Review: The Bengal tiger at Baghdad Zoo is a strange beast

Rajiv Joseph’s Pulitzer-nominated play gets a patchy production that never finds proper rhythm or momentum

Photo by Dahlia Katz

BENGAL TIGER AT BAGHDAD ZOO by Rajiv Joseph (Crow’s Theatre/Modern Times Stage Company). At the Guloien Theater at Crow’s Theater (345 Carlaw) until November 6. $45 – $75. Evaluation: NNN

Bengal Tiger at Baghdad Zoo is a strange theatrical beast. Full of intense imagery and intriguing ideas, Rajiv Joseph’s Pulitzer Prize-nominated screenplay is more interesting to discuss and ponder, and perhaps study, than it is to see, at least in this uneven co-production between Crow’s Theater and Modern Times Stage Company. The piece sounds like the scattered words of a stoned student, late at night, containing bright moments but just as much disjointed gibberish.

We are in 2003 and the Americans have just invaded Iraq. Two lowly soldiers named Kev (Christopher Allen) and Tom (Andrew Chown) shoot the breeze, guarding the tiger’s cage at Baghdad Zoo. This, however, is no ordinary tiger; played by Kristen Thomson, she walks on two feet, is dressed in a white shirt, black vest and beige pants (not a stripe to be found) and expresses her disgust that she, a proud Bengal tigress , being so far from home and stuck behind bars in this war-torn country. Talk about absurd situations.

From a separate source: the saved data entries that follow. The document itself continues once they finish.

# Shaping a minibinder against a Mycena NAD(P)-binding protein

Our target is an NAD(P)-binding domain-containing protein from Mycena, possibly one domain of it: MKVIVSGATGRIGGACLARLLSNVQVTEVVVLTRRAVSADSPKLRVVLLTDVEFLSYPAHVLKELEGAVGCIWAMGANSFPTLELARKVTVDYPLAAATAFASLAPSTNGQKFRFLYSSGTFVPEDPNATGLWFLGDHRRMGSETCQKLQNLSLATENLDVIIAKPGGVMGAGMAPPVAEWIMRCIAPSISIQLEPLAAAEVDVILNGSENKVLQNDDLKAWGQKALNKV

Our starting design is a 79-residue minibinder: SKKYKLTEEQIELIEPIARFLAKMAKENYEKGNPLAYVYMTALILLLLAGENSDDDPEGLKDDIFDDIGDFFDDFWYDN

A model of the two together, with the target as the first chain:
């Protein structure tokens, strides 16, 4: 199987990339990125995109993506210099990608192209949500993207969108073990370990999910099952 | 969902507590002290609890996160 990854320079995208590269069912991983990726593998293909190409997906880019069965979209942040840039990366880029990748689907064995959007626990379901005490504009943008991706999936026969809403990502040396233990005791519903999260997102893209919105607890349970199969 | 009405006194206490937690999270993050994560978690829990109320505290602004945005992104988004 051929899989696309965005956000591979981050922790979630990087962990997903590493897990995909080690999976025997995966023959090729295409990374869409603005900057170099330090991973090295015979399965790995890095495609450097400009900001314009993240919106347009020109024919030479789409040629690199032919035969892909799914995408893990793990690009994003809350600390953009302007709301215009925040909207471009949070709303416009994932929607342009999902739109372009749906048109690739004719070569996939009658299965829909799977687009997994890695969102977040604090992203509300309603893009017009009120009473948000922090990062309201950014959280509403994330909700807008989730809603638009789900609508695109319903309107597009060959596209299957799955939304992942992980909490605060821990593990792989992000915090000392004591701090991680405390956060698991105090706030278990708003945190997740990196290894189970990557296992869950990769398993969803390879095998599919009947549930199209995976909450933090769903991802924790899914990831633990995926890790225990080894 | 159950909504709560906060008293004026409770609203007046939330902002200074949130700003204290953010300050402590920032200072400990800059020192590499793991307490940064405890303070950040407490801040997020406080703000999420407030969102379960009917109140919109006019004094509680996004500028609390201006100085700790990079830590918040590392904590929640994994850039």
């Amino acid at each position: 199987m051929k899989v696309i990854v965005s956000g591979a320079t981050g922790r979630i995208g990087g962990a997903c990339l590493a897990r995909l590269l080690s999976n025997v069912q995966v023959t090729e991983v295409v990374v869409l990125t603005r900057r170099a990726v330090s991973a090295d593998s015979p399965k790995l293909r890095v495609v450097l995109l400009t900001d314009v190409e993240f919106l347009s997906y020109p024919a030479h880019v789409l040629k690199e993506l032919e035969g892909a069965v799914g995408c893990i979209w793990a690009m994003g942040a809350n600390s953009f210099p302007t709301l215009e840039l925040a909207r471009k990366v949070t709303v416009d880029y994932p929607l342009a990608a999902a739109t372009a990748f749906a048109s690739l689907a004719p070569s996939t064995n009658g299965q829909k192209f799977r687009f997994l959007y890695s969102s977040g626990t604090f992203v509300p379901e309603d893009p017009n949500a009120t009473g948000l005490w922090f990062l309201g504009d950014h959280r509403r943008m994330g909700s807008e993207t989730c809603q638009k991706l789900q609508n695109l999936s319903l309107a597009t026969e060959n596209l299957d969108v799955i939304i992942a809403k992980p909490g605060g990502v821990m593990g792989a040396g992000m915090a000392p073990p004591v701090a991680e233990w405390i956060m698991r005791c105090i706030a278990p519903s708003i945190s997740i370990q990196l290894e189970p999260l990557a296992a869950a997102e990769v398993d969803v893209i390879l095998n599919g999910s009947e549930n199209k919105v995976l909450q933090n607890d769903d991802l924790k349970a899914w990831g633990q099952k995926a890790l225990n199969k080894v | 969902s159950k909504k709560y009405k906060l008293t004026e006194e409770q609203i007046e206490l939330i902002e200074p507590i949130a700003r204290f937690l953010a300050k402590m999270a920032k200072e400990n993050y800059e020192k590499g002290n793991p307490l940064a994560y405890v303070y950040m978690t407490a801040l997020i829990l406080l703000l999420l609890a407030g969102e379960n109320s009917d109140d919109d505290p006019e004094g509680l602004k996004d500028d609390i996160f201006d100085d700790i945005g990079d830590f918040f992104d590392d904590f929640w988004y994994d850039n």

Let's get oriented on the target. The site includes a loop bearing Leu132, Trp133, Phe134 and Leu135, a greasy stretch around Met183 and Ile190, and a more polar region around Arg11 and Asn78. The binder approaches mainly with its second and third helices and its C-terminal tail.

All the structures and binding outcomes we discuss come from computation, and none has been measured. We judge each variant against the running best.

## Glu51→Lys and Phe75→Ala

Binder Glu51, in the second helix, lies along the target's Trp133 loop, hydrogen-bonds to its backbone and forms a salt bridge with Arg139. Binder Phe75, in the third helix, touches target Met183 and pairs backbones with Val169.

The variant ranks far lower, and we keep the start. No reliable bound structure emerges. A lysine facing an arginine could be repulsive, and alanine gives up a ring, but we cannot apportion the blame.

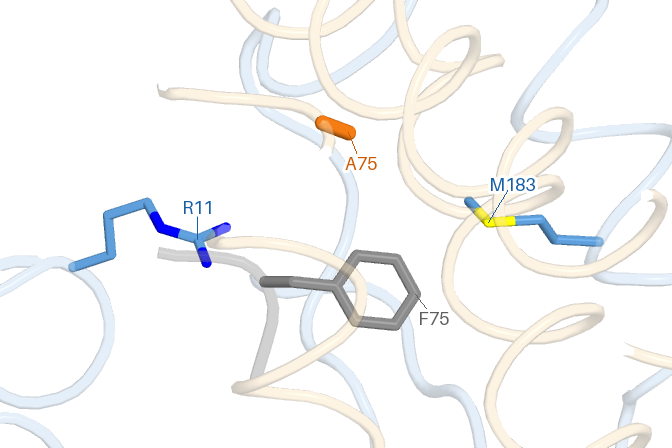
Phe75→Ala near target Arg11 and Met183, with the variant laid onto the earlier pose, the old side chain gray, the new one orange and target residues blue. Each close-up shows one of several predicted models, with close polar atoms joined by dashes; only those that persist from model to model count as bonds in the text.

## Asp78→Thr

Things get much more absurd when Tom tries to feed the animal and instead gets his hand gnawed off. Kev, who had admired Tom’s golden pistol – looted, along with a golden toilet seat, from the palace of Saddam Hussein’s sons, Uday and Qusay – slaughters the animal. Which sets off a series of events that ricochet like a stray bullet from that golden gun.

The Tiger, now imbued with a philosophical bent, returns in ghost form to haunt Kev; Tom, returning after a while from America with a plastic hand, wants his golden loot back; and connecting the two stories is another character named Musa (Ahmed Moneka), a translator who worked/works as a gardener in that same looted palace.

A piece like this – a piece that plays with genre and tone – needs really confident direction. And Rouvan Silogix – recently appointed artistic director of Modern Times – is no match for it. The staging in the round ensures smooth transitions and entrances and exits, and the sets and lighting by Lorenzo Savoini effectively exploit the height of the space. John Gzowski’s sound design adds to the hallucinatory feel of certain scenes.

But Silogix never finds a rhythm or momentum to propel the two-hour piece to its conclusion, and some of the performances are launched at such high, hysterical intensity for so long that they lose all power (the default setting of the actors seems to be “screaming a lot”). Whether this is to evoke the madness of war or toxic masculinity is unclear.

Thomson, who almost acts as the play’s narrator, has an easier time making us savor both his character’s philosophical and religious epiphanies and his sly, subtle humor. And Moneka delivers a rich, layered performance of someone caught between cultures trying to maintain their dignity in an inhumane situation. (A scene in which he questions the meaning of the word “bitch” is a highlight.)

As a result, the piece looks like a collection of scenes – some sharp, some loose – that are never cohesive in a cohesive work. He has claws, but they’ve been clipped.